United States District Court, N.D. California, San Jose Division

May 15, 2014



RONALD M. WHYTE, District Judge.

Defendant VII Pac Shores Investors, LLC ("Pac Shores") moves for summary judgment. Dkt. No. 60. For the reasons explained below, the court DENIES Pac Shores' motion.


According to the First Amended Complaint ("FAC"), Pac Shores and Plaintiff Universal Green Solutions, LLC ("UGS") in 2010 allegedly entered into two agreements under which UGS was to replace fluorescent light bulbs with LED light bulbs at a Pac Shores property. The first retrofit agreement was a written contract (the "Retrofit Contract") providing for an LED retrofit of one building at 1700 Seaport Boulevard and accompanying parking lots. The second agreement was an oral contract covering three additional buildings. Dkt. No. 59, FAC ¶¶ 9-11. UGS also alleges in the alternative that the Retrofit Contract encompasses a retrofit of all four Pac Shores buildings.

The written Retrofit Contract was prepared initially by Jim Helton, a manager and owner at UGS with no legal training or experience drafting contracts. Dkt. No. 63-6, Helton Decl. ¶ 3. Mr. Helton based the Retrofit Contract on a form contract he found online. Id. William Moyer, previously the General Manager for the Pac Shores Center, then made small changes to the Retrofit Contract and forwarded it to Kevin Lee, an asset manager for Pac Shores. Pac Shores' attorneys reviewed the Retrofit Contract and returned it with minor changes. Moyer Decl. ¶ 21. The Retrofit Contract was executed on December 21, 2010. See Dkt. No. 63-5, Retrofit Contract.

When Pac Shores chose not to pursue the retrofit, UGS sued, alleging four breach of contract claims, including one claim for the alleged breach of the implied promise of good faith and fair dealing not to do anything that would unfairly interfere with the other party's right to receive the benefits of the contract. Id. ¶¶ 19-46. According to Mr. Moyer, between March and May 2011 Pac Shores was in discussions with Mazuma Capital Corp. to secure financing for the LED retrofit. Dkt. No. 63-1, Moyer Decl. ¶¶ 40-53. However, Pac Shores delayed the agreement because of "issues with its own primary lenders as a result of expiring mortgages on the Pac Shores Center." Id. ¶ 52. UGS and Pac Shores then agreed to further delays while Pac Shores attempted to refinance its expiring mortgages on the Pac Shores Center. Id. ¶ 55. Mr. Moyer explains that, after nearly a year of delay, Pac Shores sold two of its buildings, and was soon thereafter the subject of a hostile takeover by a Blackstone management company called Equity Office. Id. ¶¶ 58-62. According to Mr. Moyer, the new ownership had no intention of following through with the LED retrofit. Id. ¶ 63; see also FAC ¶¶ 13-19.

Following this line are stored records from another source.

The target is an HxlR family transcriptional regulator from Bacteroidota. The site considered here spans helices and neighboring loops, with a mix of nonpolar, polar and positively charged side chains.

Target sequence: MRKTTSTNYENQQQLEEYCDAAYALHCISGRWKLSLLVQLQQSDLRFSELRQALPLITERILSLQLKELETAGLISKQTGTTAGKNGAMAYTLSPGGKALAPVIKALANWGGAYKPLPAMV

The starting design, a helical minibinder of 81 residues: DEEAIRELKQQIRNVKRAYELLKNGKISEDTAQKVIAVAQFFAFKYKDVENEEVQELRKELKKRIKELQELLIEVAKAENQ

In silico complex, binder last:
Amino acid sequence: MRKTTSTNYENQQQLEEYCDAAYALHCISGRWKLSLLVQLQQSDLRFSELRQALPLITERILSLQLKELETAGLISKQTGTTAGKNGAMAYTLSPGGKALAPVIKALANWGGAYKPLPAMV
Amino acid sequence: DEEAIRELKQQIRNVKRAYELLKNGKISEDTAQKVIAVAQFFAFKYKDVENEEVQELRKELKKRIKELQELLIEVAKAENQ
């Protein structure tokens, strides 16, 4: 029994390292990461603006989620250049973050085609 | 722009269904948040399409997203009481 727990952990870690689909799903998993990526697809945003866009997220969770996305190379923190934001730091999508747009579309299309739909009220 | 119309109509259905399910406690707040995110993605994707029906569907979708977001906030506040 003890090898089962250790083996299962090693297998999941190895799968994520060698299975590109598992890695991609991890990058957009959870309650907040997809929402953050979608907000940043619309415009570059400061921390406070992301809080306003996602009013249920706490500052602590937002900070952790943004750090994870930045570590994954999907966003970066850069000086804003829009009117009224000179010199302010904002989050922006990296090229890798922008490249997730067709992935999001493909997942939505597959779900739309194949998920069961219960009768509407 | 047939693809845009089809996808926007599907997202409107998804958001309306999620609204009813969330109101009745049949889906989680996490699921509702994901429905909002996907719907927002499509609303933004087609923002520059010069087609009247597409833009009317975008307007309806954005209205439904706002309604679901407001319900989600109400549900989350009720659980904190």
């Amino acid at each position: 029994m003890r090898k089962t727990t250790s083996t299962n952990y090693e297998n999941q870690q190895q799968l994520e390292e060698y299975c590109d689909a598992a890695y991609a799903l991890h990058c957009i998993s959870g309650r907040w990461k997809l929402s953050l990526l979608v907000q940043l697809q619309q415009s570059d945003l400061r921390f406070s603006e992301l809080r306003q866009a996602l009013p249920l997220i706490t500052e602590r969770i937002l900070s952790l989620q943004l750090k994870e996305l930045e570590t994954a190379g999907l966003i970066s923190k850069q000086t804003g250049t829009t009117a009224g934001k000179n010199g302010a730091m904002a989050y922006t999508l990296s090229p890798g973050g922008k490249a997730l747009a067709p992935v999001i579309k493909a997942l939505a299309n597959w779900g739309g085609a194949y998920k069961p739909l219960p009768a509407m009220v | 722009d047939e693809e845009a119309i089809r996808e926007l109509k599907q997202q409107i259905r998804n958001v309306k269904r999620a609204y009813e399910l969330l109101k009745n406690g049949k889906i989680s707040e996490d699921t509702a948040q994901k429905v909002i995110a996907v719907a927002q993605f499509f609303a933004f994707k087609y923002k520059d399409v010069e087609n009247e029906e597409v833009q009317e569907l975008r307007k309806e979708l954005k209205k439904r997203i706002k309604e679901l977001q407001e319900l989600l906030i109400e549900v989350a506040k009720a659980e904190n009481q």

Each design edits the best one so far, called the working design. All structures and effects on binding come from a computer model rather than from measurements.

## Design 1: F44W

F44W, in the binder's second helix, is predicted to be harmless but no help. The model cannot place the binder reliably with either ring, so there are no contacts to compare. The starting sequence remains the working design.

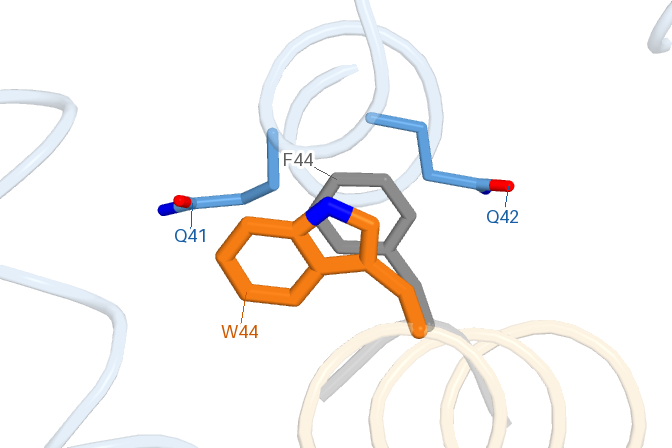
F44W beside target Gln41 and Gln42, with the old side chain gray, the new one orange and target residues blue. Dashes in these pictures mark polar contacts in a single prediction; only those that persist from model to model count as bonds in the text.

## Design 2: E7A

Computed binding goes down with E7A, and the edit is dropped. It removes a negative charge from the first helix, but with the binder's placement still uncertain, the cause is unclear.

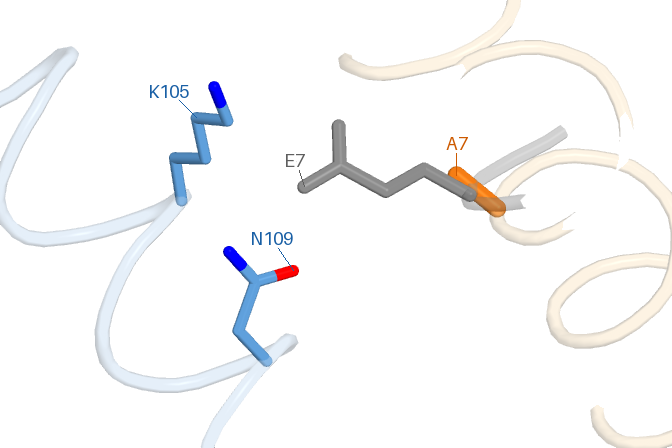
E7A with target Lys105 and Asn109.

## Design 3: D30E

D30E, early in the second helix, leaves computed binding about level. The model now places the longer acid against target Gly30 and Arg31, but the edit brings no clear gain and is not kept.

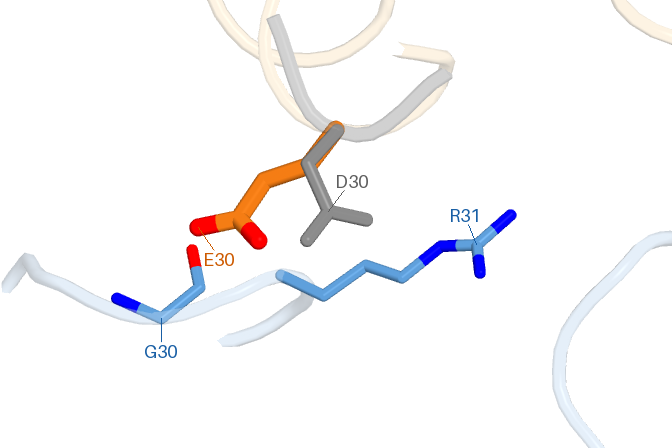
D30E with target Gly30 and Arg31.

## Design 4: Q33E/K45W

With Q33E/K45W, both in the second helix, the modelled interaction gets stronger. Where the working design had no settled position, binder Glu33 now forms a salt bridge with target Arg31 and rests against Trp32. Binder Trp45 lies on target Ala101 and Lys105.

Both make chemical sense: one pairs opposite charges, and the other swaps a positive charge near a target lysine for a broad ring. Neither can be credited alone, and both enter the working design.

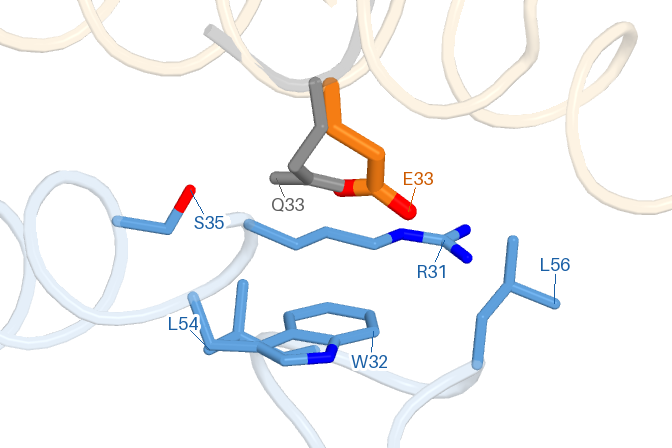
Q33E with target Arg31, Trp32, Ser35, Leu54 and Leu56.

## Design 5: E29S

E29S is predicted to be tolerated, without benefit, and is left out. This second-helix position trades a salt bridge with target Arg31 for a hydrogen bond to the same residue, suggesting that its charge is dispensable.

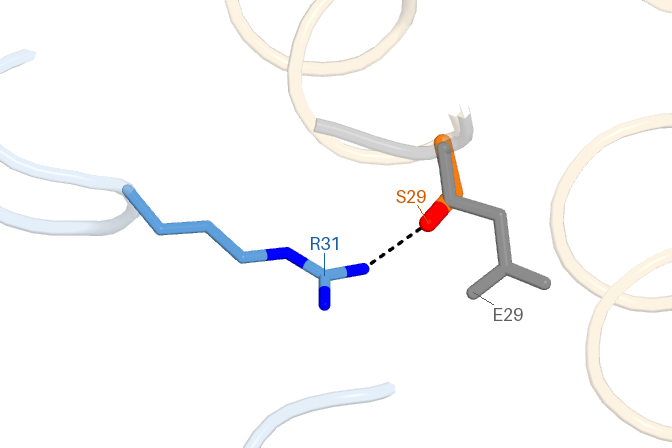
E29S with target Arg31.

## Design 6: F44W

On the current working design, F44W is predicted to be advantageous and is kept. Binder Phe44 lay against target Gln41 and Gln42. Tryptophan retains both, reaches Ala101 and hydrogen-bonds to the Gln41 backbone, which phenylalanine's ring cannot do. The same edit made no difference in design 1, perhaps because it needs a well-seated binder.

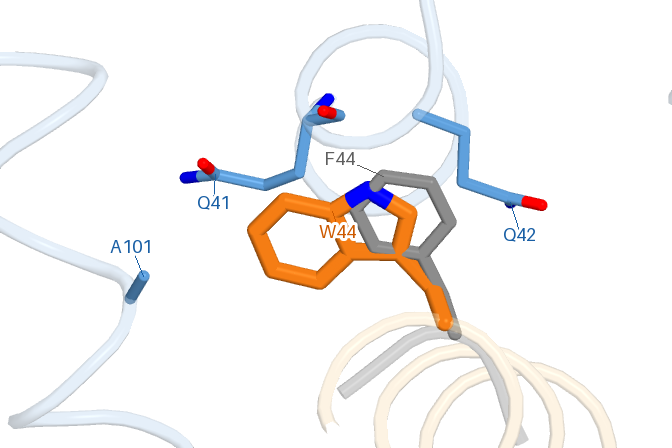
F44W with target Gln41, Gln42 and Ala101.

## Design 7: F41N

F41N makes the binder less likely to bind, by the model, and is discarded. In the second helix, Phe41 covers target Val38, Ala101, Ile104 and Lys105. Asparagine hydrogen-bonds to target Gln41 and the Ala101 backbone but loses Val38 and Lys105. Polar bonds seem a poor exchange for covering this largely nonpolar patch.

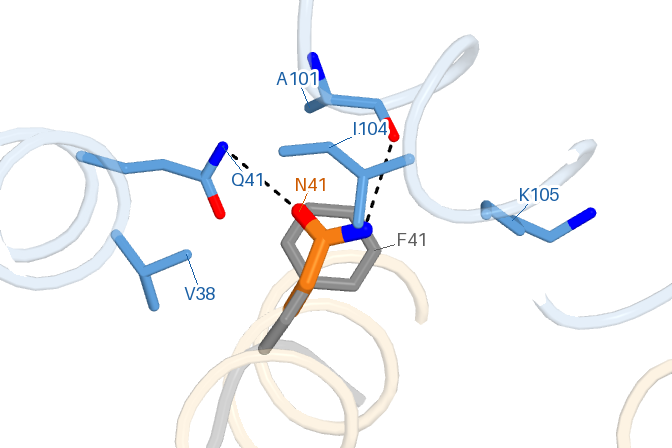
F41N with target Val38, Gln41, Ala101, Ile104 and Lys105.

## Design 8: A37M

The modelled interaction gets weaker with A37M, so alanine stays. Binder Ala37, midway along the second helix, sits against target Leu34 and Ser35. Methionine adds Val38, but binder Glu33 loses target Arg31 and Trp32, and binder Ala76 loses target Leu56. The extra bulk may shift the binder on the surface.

On December 28, 2012, Pac Shores moved to dismiss UGS's claims for lack of federal diversity jurisdiction, which the court denied on April 5, 2013. Dkt. No. 6 (motion to dismiss); Dkt. No. 18 (order denying motion to dismiss). Pac Shores subsequently filed an answer to UGS's complaint on May 21, 2013. Dkt. No. 21. Pac Shores also moved for leave to file a third-party complaint for express contractual indemnity against Cushman & Wakefield of California, Inc., the property management company responsible for the Pac Shores Center, which the court granted on September 18, 2013. Dkt. No. 35. UGS then moved to amend its complaint to allege its alternative legal theory of breach of contract that the Retrofit Contract covered all four buildings. Dkt. No. 49. The court on February 22, 2014 granted UGS's leave to amend. Dkt. No. 58.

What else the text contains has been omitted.